HODLing in cryptocurrency has become one of the important strategies of Bitcoin holders. It is also a major reason why Bitcoin remains as the most valuable Cryptocurrency in the market. Although the person that adopted this HODLing strategy for Bitcoin investment got the rewards, it is not easy to stare down the market. Analysts will tell you that the process of HODLing on to your investment may make you look miserable at first. But it offers the best return at the end if the market turns a corner
Uncertainties and Determination
For Bitcoin so far, a really volatile asset, choosing the asset carefully and then holding on to it in the long-term has seen to pay off really well. What the newbie needs to know is the fact that financial markets have shown the world a pattern. Prices will always rise and fall for any underlying asset. But you can be sure of an upswing, if not now, but later.

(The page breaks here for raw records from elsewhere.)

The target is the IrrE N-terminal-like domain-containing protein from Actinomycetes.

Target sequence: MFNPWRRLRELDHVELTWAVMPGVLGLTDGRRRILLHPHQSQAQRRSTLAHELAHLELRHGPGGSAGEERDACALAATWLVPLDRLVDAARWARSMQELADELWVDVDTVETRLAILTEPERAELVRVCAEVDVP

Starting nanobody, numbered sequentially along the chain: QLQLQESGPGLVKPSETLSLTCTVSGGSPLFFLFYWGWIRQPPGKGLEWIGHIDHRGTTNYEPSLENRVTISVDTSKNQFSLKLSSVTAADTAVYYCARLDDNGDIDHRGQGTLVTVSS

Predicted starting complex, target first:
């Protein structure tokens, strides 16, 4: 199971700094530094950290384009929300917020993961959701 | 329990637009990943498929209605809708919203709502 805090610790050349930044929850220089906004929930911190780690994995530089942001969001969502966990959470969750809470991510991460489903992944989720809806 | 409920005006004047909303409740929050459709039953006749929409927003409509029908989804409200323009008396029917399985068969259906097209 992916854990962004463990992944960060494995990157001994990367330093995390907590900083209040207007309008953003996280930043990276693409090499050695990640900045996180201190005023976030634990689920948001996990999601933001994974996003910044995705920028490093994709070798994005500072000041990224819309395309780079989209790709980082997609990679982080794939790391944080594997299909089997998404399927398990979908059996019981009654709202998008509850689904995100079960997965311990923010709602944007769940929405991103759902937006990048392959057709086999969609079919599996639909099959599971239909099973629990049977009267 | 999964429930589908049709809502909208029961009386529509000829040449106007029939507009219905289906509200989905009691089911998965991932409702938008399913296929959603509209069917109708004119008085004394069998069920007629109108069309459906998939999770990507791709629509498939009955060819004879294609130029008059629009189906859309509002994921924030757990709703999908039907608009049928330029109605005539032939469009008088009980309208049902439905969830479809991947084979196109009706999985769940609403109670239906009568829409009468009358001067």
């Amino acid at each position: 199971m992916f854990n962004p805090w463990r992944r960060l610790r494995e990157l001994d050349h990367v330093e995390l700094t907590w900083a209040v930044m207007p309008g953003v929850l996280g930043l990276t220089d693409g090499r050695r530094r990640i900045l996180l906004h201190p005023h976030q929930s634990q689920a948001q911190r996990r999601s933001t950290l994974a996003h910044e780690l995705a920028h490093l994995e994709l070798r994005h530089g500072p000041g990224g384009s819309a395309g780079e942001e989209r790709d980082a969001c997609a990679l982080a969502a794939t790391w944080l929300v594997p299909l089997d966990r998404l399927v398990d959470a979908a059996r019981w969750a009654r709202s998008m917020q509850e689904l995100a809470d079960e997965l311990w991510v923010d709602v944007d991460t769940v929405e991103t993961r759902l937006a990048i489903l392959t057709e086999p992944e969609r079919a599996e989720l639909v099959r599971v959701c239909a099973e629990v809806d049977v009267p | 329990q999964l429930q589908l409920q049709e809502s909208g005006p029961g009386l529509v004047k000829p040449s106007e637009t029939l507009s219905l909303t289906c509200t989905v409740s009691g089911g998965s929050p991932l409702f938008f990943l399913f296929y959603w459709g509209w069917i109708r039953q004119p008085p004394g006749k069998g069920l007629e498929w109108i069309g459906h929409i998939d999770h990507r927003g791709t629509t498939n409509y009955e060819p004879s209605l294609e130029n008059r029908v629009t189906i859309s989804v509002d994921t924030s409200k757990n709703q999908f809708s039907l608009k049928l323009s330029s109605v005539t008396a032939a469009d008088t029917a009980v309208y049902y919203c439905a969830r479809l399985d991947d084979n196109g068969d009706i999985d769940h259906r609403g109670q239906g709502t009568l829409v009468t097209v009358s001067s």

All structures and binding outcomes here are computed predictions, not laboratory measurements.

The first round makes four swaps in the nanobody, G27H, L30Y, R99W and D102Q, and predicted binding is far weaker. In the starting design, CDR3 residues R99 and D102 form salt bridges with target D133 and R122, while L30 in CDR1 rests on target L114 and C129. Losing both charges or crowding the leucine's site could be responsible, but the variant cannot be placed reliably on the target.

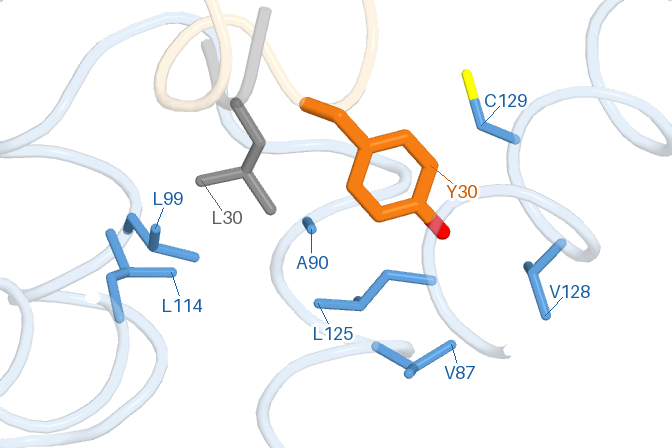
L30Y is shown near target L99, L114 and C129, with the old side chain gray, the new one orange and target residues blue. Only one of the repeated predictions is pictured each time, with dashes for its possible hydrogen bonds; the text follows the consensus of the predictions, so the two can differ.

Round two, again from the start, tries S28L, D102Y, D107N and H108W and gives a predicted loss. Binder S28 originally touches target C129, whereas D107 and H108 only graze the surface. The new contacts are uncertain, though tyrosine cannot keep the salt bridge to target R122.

Some of the HODLing investors may claim that they invest in the market by understanding the strategy. They claim to be investing in what they know. Although there are several theoretical models to explain the market mechanism, the timing cannot always be predicted. It is nearly impossible to predict market movements.
So, when some investors claim to have figured out the market mechanism, they are actually fooling themselves. As cryptocurrencies for global financial market index shows, bitcoin is volatile with high-risk and high returns. Yet, Hodling is a level-headed approach to investing in any volatile market.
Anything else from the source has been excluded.